:: DATASET RECORDS

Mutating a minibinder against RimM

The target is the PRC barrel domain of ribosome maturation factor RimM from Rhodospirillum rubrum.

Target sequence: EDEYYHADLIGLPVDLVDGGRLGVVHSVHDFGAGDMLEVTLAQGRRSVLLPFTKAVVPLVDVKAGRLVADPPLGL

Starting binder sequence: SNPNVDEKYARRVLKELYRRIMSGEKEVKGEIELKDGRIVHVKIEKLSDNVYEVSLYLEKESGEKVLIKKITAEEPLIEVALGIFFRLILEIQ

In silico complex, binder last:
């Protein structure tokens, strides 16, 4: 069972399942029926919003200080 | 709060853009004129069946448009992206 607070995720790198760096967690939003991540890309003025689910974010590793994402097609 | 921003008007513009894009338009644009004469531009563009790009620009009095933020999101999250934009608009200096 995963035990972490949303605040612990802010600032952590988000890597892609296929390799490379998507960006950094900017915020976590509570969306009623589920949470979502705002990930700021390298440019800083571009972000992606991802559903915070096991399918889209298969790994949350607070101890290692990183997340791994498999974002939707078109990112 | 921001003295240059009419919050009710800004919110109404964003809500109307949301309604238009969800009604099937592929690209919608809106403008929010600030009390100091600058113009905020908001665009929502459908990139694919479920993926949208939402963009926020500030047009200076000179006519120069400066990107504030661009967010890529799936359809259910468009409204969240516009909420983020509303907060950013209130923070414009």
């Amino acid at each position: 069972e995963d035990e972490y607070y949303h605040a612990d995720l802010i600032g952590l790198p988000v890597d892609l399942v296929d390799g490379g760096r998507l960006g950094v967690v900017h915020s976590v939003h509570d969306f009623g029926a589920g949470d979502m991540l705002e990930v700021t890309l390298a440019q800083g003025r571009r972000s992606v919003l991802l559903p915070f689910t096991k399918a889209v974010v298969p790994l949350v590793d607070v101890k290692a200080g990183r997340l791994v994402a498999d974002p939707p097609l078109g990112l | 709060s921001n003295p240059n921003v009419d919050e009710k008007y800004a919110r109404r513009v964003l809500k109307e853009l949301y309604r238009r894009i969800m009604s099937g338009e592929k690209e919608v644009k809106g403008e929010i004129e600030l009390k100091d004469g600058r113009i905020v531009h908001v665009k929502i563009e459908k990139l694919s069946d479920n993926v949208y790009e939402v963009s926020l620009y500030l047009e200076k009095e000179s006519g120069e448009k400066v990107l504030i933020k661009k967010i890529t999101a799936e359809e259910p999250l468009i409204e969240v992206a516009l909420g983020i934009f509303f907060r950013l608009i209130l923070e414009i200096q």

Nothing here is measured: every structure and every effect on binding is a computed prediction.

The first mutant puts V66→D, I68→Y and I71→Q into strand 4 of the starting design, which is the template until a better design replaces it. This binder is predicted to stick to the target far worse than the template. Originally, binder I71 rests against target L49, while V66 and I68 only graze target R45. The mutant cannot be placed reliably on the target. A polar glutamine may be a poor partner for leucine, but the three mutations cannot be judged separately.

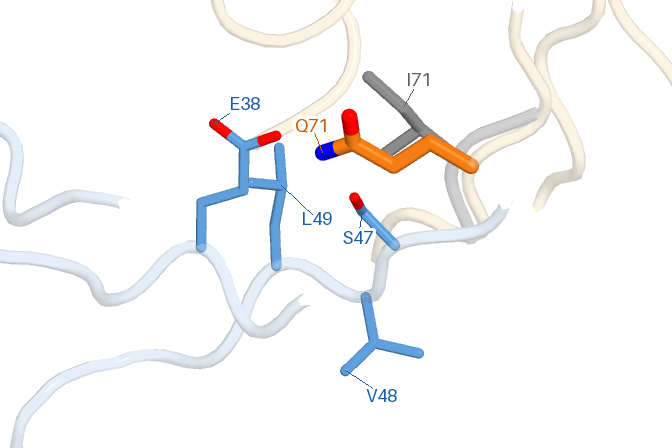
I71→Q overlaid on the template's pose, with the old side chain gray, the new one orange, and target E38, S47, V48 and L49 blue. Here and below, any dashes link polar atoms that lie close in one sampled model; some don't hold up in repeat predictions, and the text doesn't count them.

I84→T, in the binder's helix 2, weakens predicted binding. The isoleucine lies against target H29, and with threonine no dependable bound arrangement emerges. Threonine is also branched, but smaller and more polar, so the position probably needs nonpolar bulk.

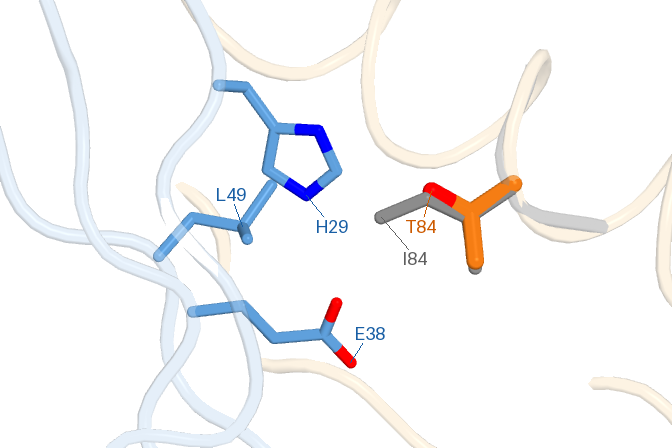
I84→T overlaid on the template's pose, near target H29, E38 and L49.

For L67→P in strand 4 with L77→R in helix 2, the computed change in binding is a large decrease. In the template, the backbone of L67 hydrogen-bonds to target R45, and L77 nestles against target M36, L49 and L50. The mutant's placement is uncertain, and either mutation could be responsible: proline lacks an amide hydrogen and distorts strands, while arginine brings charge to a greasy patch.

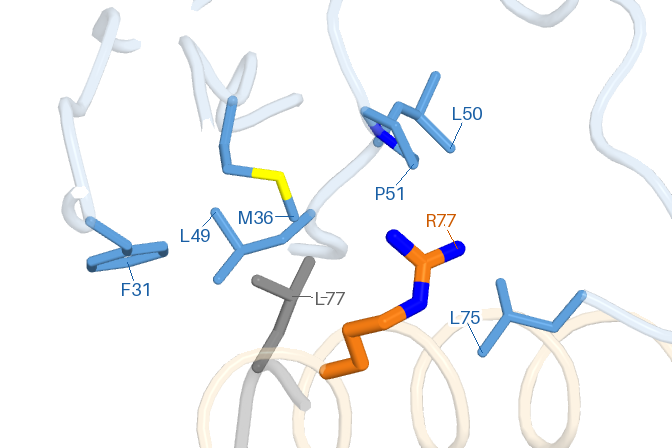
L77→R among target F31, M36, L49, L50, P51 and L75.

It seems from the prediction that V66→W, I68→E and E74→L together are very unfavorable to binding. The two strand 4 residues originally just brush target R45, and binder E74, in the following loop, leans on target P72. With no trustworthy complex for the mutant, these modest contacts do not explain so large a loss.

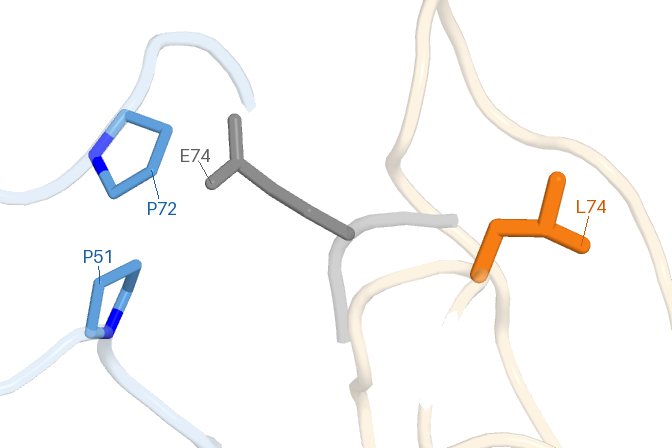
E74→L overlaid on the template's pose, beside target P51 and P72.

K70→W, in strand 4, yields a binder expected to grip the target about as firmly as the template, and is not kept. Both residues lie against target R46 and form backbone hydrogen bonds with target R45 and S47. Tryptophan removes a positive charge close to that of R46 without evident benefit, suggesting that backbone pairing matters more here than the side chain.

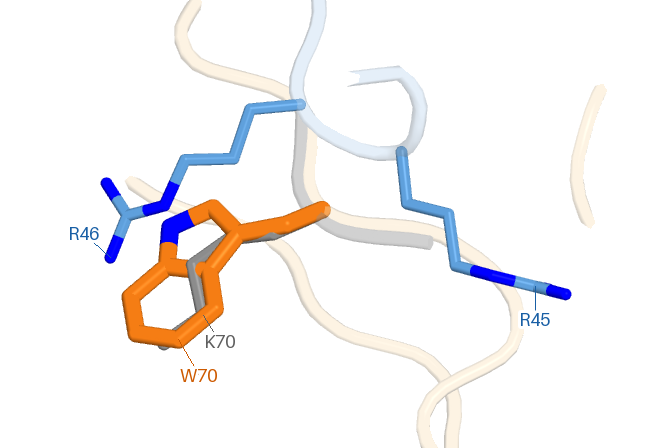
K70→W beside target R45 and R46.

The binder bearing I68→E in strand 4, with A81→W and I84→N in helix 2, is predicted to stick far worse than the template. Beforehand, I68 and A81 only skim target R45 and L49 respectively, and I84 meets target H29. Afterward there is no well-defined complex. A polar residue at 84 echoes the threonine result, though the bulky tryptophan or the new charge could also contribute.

::::

YOUR INSTRUCTIONS
Exactly as they stand, please print the lines from the first line of the records above down to the line that includes "In silico complex, binder", both of those included and no others.

SOLUTION BELOW
Mutating a minibinder against RimM

The target is the PRC barrel domain of ribosome maturation factor RimM from Rhodospirillum rubrum.

Target sequence: EDEYYHADLIGLPVDLVDGGRLGVVHSVHDFGAGDMLEVTLAQGRRSVLLPFTKAVVPLVDVKAGRLVADPPLGL

Starting binder sequence: SNPNVDEKYARRVLKELYRRIMSGEKEVKGEIELKDGRIVHVKIEKLSDNVYEVSLYLEKESGEKVLIKKITAEEPLIEVALGIFFRLILEIQ

In silico complex, binder last:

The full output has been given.